Art Brut: “The Female Figure: Idols and Shame” at the Mather Three Columns Gallery
The student visual artist at Harvard is amply represented in the hallowed halls of Harvard’s various houses. Public art spaces for students abound within the campus, both in the form of selected works hung permanently within the houses as well as dedicated House galleries. Among the largest of these in-house galleries is Mather’s very own Sandra Naddaff and Leigh Haffrey Three Columns Gallery, a triumph of brutalist public art in the tradition of Boston City Hall and other grand modernist public spaces. The gallery itself, however, is an altogether successful space: sun filters through floor-to-ceiling windows to bathe the spiral staircase and the eponymous three columns in warm, airy light. Within that promising space this week is a powerful Matherite-created exhibit on notions of feminist identity.

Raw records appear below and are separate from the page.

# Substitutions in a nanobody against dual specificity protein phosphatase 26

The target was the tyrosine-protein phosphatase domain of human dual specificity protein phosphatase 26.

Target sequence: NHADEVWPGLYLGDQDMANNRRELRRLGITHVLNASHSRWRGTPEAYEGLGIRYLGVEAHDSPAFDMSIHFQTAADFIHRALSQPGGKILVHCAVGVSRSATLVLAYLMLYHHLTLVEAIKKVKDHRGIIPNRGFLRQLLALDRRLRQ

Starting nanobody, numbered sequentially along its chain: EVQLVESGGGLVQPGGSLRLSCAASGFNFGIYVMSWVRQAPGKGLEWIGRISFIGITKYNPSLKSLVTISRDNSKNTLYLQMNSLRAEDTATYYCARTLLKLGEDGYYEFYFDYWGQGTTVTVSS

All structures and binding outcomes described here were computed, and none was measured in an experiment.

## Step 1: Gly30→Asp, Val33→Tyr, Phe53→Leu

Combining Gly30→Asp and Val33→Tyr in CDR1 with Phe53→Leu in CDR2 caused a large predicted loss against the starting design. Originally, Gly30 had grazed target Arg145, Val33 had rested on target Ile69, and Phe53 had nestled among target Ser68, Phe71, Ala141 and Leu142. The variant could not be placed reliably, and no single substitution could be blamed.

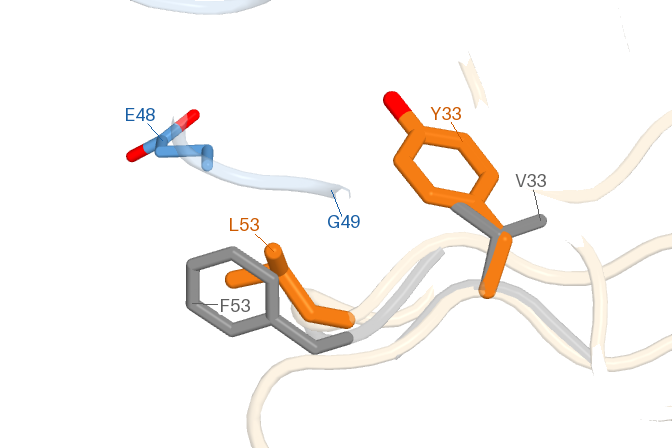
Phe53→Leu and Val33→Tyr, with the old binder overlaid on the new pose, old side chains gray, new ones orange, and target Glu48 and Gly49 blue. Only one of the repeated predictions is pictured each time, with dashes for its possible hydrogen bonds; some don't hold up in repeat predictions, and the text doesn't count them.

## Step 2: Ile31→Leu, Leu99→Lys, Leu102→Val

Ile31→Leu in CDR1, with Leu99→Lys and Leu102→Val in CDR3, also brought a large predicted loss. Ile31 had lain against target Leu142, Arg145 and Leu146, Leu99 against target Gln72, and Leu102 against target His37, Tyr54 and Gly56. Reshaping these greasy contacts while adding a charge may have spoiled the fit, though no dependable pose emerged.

An exhibition of a unique series of oil on canvas works, “The Female Figure: Idols and Shame” presents an at once finely balanced and stridently powerful look at notions of female representation with reference to the female figure. The draughtsmanship (in reference to the classical drawing skill, not errant checkers-players) in each is skillfully deployed, stretching the limits of traditional representative art. Per the artist Serena Eggers ’17 in the accompanying commentary to the exhibit, her employment of oils on canvas attempts to “explore the relationships of the paint and the surface to the subject matter – texture, translucency, violence and smoothness of mark, and the emergence of distortion of images through layering.” And her works live up to the promise: oils are skillfully deployed to create stark and searing images of the female form. Whether in the dusky, sinister aura of her almost skeletally splayed Noir or the creeping domestic terror of the half-children in her Family Portrait, Eggers combines carefully measured and rigorously executed draughtsmanship with a flair for the dramatic in her exploration of the female form’s portrayal.

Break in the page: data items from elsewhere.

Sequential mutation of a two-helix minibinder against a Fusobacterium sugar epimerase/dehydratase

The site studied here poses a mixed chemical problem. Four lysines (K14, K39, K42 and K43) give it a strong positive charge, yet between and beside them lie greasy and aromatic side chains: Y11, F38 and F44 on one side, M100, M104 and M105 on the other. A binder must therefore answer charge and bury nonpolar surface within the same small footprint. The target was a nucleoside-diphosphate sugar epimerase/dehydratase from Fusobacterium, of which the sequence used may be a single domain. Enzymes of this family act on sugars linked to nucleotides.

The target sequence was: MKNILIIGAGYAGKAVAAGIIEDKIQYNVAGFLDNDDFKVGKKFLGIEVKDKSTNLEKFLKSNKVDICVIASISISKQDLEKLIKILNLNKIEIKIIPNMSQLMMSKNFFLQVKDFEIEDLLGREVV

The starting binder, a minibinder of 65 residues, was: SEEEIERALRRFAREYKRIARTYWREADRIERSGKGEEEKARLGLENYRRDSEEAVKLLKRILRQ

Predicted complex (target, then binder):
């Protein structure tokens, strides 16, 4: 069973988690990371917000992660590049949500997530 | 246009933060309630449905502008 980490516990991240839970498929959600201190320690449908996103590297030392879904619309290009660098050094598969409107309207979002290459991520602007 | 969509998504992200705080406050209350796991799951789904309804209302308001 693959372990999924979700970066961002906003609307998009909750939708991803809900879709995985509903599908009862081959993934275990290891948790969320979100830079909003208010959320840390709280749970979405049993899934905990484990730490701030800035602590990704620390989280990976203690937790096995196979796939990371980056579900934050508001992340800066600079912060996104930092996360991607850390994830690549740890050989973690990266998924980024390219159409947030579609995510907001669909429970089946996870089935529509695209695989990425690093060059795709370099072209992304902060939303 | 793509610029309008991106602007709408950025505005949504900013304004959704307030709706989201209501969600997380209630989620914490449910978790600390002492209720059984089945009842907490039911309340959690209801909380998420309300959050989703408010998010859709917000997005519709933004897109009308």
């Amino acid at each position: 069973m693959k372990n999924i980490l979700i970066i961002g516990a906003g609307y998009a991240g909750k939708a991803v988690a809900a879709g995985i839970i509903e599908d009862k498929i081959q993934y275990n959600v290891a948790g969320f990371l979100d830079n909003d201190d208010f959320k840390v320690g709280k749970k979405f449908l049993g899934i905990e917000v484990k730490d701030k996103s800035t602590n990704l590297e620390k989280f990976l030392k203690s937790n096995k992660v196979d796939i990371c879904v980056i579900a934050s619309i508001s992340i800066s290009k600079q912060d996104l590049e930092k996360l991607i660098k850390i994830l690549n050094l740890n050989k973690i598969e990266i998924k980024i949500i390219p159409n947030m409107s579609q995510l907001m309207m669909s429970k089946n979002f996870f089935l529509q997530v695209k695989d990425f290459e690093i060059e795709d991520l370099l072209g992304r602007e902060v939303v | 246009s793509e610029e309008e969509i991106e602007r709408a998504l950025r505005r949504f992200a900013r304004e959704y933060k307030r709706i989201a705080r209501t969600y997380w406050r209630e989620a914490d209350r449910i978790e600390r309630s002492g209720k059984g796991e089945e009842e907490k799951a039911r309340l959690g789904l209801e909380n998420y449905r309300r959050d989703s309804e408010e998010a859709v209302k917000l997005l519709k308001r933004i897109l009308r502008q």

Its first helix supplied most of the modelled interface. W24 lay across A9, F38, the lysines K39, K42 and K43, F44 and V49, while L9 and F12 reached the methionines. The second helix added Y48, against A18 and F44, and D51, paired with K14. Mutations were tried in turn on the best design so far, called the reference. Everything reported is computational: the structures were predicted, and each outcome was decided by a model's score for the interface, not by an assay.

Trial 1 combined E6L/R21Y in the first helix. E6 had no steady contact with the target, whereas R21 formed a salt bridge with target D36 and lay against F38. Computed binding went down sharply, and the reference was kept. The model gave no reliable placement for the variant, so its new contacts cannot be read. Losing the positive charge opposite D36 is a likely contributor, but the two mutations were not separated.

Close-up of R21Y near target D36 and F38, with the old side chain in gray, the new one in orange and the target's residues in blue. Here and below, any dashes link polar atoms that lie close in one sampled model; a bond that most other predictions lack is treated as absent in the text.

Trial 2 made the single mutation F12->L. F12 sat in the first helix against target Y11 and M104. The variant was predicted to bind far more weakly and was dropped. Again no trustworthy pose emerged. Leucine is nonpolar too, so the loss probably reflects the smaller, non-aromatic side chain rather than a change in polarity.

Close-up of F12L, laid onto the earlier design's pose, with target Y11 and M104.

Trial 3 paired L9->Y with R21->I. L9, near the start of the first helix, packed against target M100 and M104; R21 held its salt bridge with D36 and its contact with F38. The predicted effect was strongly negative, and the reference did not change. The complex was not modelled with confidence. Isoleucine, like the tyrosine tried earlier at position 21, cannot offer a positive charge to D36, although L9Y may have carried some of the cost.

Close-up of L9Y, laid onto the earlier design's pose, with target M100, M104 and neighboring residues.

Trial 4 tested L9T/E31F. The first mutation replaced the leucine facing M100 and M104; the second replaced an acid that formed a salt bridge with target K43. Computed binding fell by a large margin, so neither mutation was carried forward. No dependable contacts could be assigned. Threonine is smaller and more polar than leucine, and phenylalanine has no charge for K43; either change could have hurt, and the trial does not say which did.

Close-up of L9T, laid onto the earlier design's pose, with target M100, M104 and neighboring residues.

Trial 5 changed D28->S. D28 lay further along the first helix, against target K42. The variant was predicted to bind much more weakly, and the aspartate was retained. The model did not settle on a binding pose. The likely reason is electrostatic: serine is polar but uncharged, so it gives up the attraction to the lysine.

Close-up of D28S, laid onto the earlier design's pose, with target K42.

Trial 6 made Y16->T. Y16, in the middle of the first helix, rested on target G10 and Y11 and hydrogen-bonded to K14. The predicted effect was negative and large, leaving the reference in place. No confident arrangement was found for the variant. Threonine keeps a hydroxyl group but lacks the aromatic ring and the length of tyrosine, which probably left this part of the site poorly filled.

New Exhibits at the Harvard Libraries
In addition to their vital role as study spaces, the libraries at Harvard have always served as repositories of art for the Harvard community. Whether in the form of the grandeur of Widener’s fantastic rotunda or the Palladian splendor of the Houghton Library’s considerable repository of objets d’art, Harvard’s libraries offer a rich set of historically significant artworks – artworks that are free to view for the Harvard community. Although the decidedly modernist and un-opulent Pusey Library may not be able to offer the same splendor of its adjacent competitors, its internal collections and exhibits still offer much to the prospective visitor. The Indy has waxed poetic before about the merits of the Pusey Library’s permanent displays, including its grand Mercator globe. Two new exhibits, however, offer interesting perspectives on themes of exploration – albeit of very different spheres.

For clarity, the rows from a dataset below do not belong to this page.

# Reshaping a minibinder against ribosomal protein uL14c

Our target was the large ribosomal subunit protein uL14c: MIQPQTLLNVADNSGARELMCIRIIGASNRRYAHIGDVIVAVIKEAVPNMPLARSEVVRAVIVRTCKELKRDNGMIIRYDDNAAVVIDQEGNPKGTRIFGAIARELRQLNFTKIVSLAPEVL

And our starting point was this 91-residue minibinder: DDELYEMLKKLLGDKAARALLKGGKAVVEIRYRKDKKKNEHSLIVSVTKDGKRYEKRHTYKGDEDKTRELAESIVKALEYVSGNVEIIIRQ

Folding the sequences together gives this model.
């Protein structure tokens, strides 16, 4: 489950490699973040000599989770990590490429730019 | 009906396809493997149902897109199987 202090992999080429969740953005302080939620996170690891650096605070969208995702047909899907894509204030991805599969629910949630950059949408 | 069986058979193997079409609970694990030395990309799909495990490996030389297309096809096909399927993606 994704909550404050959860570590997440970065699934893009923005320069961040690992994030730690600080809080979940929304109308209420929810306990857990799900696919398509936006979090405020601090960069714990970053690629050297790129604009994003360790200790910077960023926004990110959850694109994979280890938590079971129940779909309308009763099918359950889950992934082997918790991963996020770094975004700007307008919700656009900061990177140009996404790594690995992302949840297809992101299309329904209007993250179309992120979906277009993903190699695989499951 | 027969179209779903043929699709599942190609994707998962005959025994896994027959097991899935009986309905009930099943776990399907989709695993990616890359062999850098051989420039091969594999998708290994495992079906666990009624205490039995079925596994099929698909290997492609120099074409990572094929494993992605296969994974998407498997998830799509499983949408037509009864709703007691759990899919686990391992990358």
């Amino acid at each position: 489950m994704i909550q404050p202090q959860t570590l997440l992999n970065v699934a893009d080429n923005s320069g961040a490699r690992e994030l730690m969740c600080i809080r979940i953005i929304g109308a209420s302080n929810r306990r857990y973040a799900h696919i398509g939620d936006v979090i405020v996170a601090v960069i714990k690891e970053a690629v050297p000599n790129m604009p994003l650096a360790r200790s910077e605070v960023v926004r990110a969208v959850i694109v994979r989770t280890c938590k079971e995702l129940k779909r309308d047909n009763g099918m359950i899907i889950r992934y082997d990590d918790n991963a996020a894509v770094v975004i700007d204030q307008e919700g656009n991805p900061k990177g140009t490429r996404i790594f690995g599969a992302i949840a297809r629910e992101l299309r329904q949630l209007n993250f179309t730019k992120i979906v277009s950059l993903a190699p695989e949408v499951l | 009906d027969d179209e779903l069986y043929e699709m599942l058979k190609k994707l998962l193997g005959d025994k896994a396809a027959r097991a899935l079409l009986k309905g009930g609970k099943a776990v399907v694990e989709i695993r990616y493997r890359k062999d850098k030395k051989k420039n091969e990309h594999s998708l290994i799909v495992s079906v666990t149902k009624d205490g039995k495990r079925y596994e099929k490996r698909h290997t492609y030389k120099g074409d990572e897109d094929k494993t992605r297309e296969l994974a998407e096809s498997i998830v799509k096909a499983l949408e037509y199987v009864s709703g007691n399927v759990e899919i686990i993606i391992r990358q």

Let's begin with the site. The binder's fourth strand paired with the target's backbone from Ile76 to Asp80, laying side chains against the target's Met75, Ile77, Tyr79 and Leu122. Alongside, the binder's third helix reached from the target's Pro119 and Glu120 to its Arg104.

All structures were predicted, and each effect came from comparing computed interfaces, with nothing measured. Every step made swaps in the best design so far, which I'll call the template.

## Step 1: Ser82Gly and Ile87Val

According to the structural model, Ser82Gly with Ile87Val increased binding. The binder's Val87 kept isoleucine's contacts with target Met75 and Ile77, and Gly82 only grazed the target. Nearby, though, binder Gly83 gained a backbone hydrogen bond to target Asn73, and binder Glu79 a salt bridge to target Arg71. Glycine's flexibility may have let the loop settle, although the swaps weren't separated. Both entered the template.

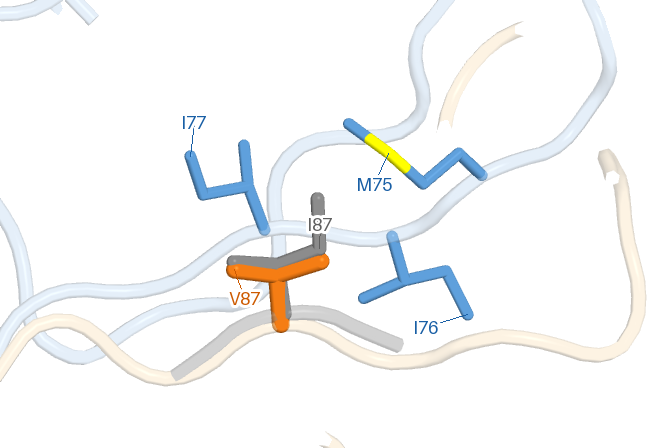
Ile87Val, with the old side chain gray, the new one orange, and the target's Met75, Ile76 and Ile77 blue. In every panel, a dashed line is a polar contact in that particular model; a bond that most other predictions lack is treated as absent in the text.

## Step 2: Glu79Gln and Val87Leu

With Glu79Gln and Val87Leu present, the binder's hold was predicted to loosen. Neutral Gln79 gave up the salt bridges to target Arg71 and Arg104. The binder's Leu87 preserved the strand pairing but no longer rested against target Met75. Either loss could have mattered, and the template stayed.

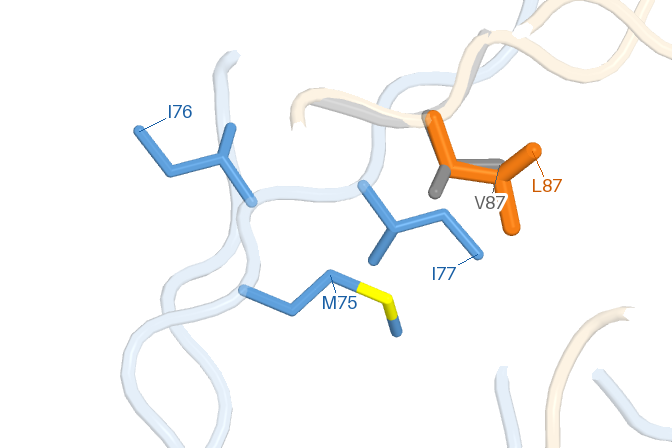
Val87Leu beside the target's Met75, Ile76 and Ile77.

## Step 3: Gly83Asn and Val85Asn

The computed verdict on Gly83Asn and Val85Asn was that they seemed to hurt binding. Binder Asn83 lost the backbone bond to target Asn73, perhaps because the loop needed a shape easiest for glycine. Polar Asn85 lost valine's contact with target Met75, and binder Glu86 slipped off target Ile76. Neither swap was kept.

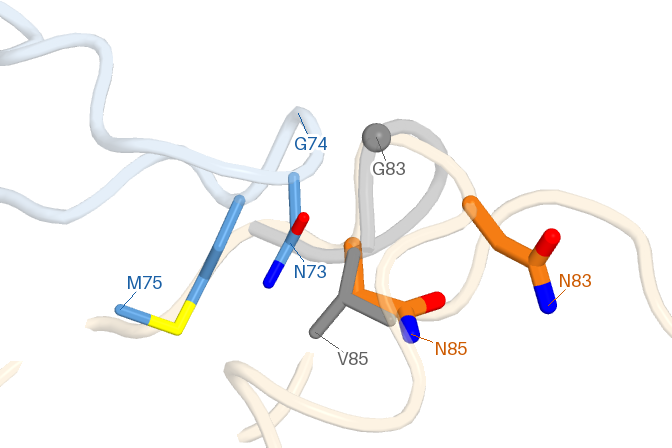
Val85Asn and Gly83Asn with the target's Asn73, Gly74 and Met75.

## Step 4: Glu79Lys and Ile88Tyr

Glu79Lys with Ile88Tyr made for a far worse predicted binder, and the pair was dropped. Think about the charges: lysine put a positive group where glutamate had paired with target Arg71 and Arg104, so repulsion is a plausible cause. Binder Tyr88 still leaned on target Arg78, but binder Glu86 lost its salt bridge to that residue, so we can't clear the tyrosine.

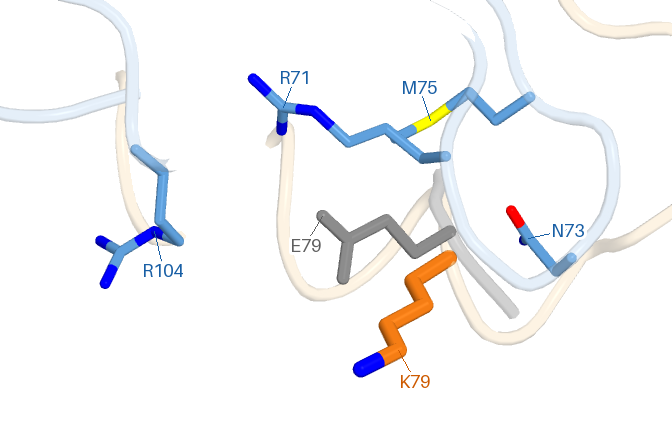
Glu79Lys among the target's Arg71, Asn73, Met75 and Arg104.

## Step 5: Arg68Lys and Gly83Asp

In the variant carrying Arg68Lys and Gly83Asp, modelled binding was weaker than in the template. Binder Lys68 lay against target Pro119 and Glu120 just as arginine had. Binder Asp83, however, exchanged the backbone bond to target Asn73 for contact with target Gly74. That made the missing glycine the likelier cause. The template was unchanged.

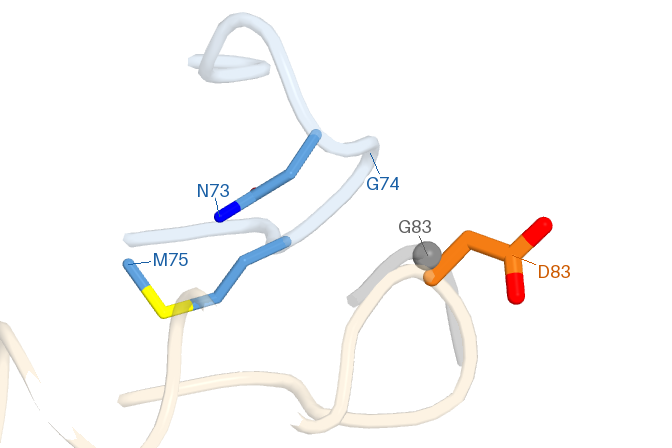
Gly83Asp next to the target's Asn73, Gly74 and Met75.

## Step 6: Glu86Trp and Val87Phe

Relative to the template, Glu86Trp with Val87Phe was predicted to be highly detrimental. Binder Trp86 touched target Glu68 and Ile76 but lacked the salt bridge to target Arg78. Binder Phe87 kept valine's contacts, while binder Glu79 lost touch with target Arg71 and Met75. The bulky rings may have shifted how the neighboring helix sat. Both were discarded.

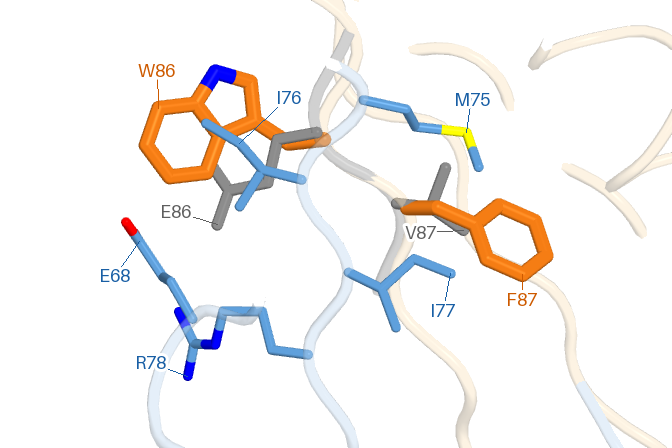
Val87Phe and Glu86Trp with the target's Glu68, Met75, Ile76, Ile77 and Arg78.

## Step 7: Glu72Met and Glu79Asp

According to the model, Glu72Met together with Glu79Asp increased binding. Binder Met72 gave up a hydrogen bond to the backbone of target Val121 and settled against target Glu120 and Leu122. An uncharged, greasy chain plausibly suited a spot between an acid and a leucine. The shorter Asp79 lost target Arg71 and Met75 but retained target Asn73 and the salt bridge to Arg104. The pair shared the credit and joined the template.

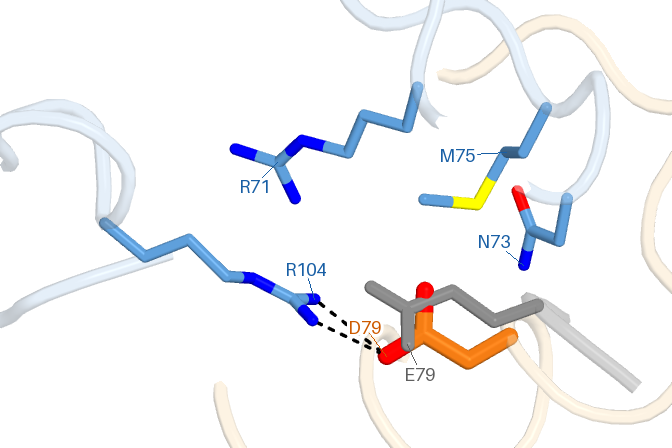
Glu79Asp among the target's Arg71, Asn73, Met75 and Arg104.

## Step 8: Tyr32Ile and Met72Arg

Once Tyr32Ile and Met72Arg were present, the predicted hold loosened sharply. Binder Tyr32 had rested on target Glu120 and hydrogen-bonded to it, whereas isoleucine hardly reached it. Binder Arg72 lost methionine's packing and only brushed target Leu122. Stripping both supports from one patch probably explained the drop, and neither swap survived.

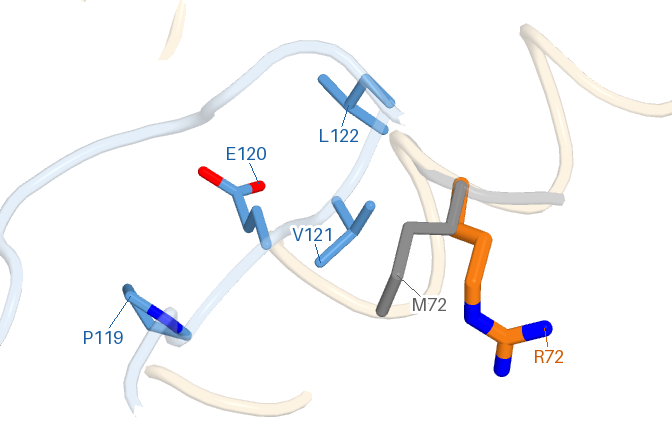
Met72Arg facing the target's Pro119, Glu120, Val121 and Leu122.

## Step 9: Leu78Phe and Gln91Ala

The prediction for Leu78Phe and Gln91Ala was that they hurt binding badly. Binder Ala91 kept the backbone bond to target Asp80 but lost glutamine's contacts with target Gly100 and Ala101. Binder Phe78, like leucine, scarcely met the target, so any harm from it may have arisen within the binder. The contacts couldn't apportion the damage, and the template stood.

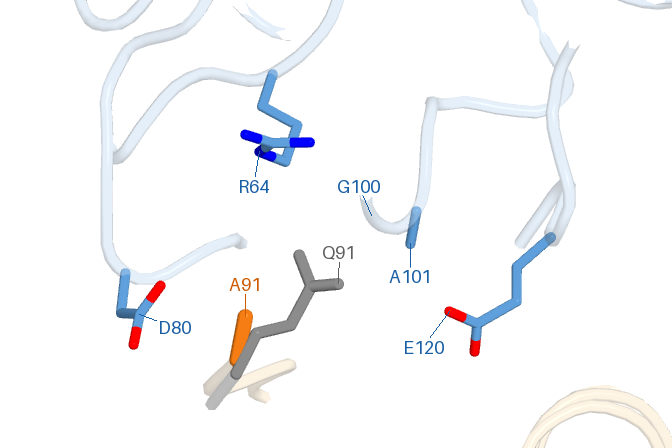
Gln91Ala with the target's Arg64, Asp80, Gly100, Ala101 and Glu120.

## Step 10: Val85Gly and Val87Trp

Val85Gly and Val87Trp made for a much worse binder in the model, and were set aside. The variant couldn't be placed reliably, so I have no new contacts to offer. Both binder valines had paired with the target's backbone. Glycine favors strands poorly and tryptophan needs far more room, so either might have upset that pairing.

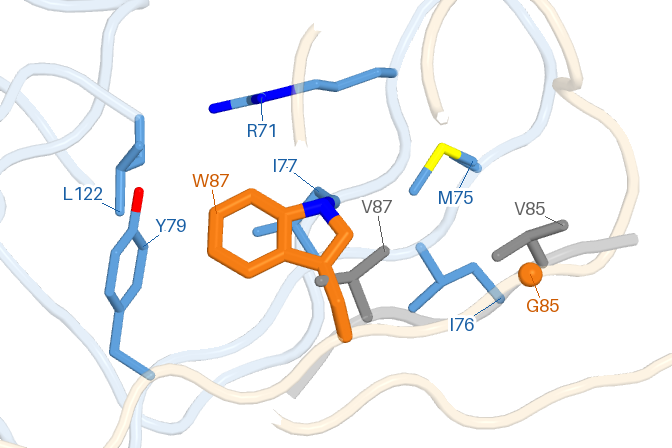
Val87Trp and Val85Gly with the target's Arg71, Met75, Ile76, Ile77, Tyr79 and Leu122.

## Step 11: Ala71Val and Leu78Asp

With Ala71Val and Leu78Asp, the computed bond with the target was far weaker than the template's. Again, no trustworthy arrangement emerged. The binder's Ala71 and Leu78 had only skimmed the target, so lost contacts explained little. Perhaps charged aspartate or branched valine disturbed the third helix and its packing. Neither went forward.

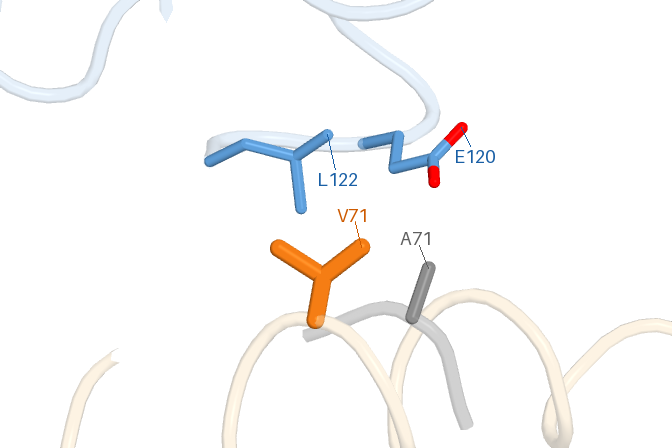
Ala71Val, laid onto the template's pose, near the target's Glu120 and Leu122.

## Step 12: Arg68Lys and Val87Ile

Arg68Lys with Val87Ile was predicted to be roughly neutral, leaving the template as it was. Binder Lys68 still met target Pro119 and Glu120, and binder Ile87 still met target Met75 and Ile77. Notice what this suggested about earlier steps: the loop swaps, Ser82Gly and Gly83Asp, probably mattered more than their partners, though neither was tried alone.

The Pusey Library’s Map Gallery Hall offers exhibits fittingly dedicated to the exploration of maps as historical objects, artistic curiosities, and cultural representations of the times in which they were originally crafted. And this time, the Map Gallery is exploring nothing – or more precisely, exploring just how cartographers grapple with the notion of uncharted nothingness in their maps. “Embellishing the Map: Empty Spaces and Treacherous Waters” offers a fascinating and at-times quite risible exploration (see what I did there?) of just how the mapmaker has grappled with the issue of unexplored land and sea. Whether through dragons and sea monsters or depictions of then-exotic animals such as jaguars and tapirs, the cartographer through the ages has certainly exhibited a great deal of creativity in dealing with the emptiness inherent to exploration – and it’s well worth a quick exploratory trip to the Pusey library to check them out.
“The Bull Moose and the China Cabinet: Theodore Roosevelt, the Progressive Party, and the Women’s Suffrage Movement” is an AP US History throwback made altogether interesting. Theodore Roosevelt ’80, of course, was a Harvard grad and an editor of the Harvard Advocate who graduated Phi Beta Kappa before going on to live perhaps the single richest (in terms of diversity of activity) life of any Harvard alum before or since. This collection, hosted incidentally in the aptly-named Theodore Roosevelt Gallery, presents a slice of his life from his late-game political insurrection as a third-party progressive candidate rebelling against his former vice president William Howard Taft. It presents a small but pleasantly intimate collection of artifacts from Roosevelt’s life detailing his burgeoning exploration of the cause of female enfranchisement, including some first-class draughtsmanship in the form of contemporary political cartoons on the subject as well as his Harvard senior paper on women’s rights — and proof that that thesis you just finished may indeed come back to help you.